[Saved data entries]
BEGIN
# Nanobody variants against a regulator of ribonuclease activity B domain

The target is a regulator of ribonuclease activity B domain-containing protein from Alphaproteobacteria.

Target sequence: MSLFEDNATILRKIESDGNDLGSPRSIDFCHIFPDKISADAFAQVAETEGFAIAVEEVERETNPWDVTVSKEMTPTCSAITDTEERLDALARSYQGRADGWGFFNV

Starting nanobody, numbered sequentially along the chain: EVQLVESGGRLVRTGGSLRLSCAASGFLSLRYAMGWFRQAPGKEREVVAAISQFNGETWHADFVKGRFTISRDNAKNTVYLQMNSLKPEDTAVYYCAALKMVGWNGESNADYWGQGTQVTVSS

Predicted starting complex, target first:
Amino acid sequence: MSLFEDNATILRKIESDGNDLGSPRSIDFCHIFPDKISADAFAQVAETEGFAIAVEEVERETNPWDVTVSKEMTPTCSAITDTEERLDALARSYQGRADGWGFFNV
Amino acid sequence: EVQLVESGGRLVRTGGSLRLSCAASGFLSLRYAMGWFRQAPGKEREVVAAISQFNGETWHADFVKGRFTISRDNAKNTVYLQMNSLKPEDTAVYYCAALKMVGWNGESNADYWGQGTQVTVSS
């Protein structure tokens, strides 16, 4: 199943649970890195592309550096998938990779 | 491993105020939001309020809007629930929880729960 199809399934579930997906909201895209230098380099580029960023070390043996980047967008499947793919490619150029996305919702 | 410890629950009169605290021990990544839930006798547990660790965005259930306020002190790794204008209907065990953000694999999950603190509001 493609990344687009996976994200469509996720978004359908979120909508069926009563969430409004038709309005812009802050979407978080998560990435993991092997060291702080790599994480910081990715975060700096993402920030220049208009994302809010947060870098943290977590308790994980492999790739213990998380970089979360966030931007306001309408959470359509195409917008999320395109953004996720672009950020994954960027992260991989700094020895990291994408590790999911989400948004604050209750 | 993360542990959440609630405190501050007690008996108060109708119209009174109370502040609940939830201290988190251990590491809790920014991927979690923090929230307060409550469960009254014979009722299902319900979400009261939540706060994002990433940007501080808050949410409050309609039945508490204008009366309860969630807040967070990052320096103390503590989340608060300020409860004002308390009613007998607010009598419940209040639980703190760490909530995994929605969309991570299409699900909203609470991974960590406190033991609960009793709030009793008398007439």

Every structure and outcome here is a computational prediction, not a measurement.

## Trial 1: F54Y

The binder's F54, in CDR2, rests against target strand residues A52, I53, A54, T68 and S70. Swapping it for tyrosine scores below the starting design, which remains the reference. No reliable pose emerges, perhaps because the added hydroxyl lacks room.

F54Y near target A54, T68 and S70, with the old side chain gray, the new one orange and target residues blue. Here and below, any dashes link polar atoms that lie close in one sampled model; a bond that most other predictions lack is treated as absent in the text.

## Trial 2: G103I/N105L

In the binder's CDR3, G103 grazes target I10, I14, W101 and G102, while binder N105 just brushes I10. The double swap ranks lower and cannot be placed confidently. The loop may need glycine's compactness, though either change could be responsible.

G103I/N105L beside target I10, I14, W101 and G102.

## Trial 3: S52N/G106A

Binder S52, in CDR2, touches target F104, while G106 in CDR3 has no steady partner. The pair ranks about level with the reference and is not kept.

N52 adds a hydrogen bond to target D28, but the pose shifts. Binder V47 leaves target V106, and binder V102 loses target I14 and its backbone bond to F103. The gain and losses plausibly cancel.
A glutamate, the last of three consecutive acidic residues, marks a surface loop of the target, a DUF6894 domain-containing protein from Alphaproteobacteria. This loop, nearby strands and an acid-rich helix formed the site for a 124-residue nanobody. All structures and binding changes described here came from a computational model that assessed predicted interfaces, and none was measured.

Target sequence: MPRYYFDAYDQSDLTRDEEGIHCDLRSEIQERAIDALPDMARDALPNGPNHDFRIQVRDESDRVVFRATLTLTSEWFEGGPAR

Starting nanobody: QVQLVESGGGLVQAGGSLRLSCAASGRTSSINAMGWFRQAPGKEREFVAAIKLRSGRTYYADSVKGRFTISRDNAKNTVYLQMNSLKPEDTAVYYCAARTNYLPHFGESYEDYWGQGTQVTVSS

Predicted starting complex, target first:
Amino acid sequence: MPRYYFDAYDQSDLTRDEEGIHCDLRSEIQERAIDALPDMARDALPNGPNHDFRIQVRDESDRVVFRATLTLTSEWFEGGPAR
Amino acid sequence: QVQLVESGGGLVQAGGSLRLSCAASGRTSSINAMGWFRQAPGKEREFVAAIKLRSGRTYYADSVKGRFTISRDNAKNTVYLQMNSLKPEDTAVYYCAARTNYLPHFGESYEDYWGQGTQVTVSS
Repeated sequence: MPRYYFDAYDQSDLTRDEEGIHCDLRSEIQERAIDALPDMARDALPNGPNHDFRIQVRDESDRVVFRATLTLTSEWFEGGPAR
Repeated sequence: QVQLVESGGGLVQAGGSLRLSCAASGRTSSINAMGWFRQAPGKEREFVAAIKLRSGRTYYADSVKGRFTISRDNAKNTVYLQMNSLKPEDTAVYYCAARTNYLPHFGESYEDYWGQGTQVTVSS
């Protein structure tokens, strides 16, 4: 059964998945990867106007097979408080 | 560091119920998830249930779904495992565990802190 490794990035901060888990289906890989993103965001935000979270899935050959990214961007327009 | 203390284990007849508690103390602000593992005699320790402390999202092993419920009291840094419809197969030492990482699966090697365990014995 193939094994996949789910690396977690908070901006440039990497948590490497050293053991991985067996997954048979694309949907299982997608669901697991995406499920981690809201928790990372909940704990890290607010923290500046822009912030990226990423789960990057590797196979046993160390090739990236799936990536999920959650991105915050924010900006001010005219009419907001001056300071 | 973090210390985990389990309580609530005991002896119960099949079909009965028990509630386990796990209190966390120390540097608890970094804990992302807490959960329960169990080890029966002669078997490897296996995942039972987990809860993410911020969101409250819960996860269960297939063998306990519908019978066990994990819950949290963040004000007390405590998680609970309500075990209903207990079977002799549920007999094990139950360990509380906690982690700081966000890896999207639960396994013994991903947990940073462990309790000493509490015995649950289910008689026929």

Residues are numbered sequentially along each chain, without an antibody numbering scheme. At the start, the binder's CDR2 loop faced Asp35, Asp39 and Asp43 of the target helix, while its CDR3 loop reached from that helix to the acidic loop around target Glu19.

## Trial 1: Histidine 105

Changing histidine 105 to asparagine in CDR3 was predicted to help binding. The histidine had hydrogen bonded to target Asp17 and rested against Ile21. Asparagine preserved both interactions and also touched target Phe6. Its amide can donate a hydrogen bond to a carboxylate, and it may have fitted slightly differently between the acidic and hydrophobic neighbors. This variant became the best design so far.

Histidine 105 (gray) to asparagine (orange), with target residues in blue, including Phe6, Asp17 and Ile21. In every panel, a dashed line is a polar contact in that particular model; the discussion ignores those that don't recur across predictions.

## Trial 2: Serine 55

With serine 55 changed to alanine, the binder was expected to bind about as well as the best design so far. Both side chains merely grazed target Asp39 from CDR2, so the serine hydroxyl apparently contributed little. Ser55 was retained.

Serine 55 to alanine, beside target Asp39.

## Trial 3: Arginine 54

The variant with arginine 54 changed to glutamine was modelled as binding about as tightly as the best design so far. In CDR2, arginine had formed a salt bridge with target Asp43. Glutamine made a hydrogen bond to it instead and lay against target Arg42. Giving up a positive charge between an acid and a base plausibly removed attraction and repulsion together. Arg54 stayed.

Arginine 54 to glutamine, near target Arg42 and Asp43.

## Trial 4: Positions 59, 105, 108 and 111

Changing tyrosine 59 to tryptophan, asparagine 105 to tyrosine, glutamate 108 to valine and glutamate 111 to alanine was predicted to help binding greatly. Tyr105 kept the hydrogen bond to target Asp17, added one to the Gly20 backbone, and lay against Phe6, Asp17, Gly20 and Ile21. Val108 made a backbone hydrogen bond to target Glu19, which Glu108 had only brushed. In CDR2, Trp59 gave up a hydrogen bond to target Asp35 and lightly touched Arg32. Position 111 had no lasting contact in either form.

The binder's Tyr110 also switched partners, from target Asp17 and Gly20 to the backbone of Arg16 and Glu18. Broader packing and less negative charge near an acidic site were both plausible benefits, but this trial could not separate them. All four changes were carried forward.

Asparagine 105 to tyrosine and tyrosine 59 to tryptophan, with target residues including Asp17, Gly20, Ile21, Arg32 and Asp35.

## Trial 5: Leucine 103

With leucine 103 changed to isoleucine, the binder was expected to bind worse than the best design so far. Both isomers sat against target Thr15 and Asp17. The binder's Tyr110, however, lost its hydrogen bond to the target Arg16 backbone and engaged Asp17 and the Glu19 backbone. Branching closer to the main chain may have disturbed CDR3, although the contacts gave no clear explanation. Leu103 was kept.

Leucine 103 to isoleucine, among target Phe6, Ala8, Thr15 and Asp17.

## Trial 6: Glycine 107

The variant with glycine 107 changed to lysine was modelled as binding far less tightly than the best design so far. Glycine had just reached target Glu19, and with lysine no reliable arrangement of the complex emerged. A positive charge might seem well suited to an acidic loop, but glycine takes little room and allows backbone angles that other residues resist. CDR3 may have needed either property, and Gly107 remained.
END
[TASK]
Which lines above run from the one containing "With leucine 103" down to the one containing "## Trial 6: Glycine 107"? Repeat exactly those, both ends included, and nothing else.

[OUTPUT BELOW]
With leucine 103 changed to isoleucine, the binder was expected to bind worse than the best design so far. Both isomers sat against target Thr15 and Asp17. The binder's Tyr110, however, lost its hydrogen bond to the target Arg16 backbone and engaged Asp17 and the Glu19 backbone. Branching closer to the main chain may have disturbed CDR3, although the contacts gave no clear explanation. Leu103 was kept.

Leucine 103 to isoleucine, among target Phe6, Ala8, Thr15 and Asp17.

## Trial 6: Glycine 107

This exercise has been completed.